▸ **TRY IT**
Only lines containing the string "tropism" belong in the answer; copy all of them from the entries.

▸ **SUPPLIED INFORMATION**
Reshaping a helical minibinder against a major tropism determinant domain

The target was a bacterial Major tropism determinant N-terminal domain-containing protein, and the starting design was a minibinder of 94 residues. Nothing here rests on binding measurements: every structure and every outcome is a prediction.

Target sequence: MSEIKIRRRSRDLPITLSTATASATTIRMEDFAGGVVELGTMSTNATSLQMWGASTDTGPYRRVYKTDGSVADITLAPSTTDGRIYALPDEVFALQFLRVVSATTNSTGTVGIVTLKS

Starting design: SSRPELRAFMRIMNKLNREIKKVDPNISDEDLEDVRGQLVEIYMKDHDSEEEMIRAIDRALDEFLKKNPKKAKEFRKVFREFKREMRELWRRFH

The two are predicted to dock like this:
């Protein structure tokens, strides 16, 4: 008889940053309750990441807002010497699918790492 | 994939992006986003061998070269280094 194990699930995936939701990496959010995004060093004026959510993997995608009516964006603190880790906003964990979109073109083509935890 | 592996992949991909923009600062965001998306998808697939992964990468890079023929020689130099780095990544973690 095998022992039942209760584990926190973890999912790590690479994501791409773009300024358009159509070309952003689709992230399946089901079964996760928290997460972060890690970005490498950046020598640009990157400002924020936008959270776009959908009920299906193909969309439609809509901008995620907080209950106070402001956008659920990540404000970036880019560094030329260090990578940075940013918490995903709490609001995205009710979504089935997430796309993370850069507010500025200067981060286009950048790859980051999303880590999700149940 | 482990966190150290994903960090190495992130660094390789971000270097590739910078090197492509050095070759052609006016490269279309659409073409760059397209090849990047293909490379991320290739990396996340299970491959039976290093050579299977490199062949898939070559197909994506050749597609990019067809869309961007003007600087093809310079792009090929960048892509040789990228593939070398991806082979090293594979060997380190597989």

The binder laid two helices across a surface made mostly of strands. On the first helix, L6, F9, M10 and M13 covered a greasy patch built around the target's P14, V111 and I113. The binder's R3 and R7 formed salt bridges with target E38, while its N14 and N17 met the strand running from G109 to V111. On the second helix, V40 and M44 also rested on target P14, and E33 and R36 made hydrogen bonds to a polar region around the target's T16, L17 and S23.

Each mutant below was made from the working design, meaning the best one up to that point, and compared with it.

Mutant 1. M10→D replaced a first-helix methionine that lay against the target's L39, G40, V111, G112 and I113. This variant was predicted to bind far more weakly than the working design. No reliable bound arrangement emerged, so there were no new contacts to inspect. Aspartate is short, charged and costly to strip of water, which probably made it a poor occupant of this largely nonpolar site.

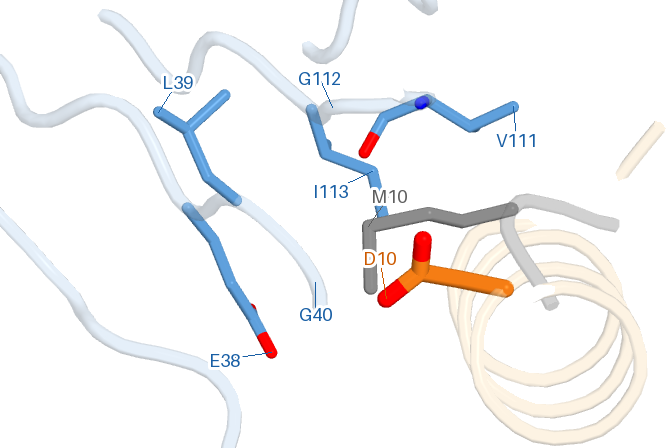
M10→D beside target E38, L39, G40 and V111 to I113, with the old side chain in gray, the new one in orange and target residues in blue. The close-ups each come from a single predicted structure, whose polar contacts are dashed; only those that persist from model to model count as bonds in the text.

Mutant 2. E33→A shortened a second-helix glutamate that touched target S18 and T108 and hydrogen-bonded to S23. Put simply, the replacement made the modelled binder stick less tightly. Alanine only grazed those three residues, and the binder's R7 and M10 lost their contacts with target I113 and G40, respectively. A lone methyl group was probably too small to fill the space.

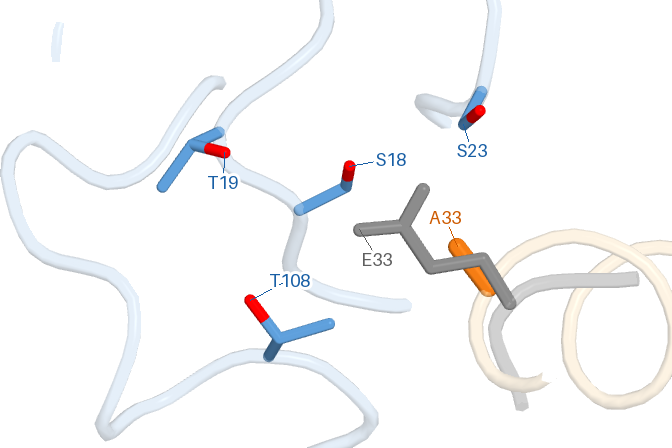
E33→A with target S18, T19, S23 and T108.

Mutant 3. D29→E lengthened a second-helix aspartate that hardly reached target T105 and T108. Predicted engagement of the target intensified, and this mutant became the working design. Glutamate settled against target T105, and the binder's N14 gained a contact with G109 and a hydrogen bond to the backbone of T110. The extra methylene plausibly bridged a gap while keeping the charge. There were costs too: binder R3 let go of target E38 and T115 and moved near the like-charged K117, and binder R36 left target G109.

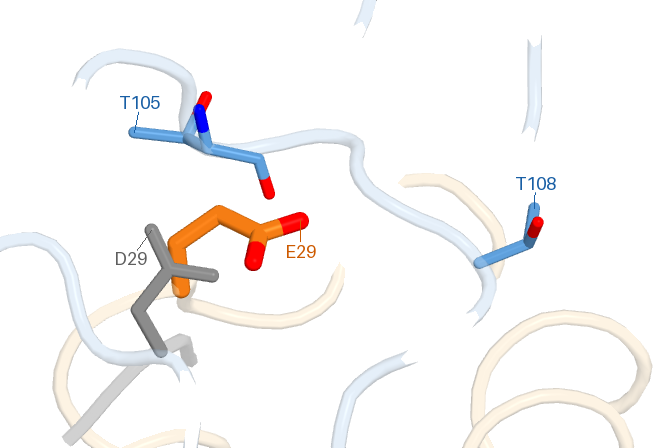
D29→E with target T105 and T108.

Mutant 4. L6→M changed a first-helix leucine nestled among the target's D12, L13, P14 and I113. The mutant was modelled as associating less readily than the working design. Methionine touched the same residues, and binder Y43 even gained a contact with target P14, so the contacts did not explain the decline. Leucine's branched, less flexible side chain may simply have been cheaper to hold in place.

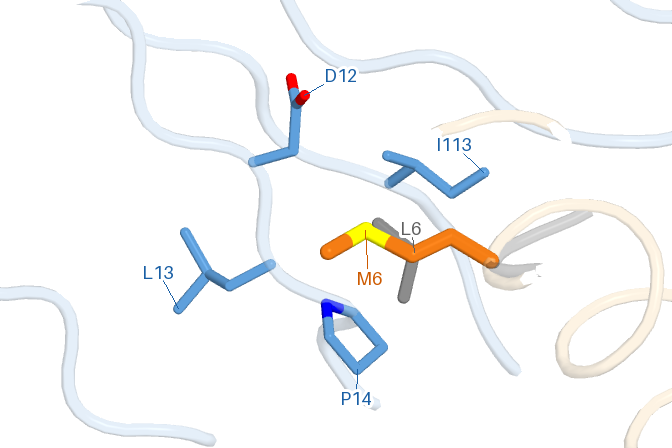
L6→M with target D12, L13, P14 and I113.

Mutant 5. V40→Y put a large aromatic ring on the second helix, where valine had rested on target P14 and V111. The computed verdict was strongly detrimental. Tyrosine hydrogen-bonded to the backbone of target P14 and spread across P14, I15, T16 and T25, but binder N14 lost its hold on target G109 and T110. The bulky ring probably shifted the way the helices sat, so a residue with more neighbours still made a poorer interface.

▸ **ANSWER FOR THIS EXERCISE**
Reshaping a helical minibinder against a major tropism determinant domain
The target was a bacterial Major tropism determinant N-terminal domain-containing protein, and the starting design was a minibinder of 94 residues. Nothing here rests on binding measurements: every structure and every outcome is a prediction.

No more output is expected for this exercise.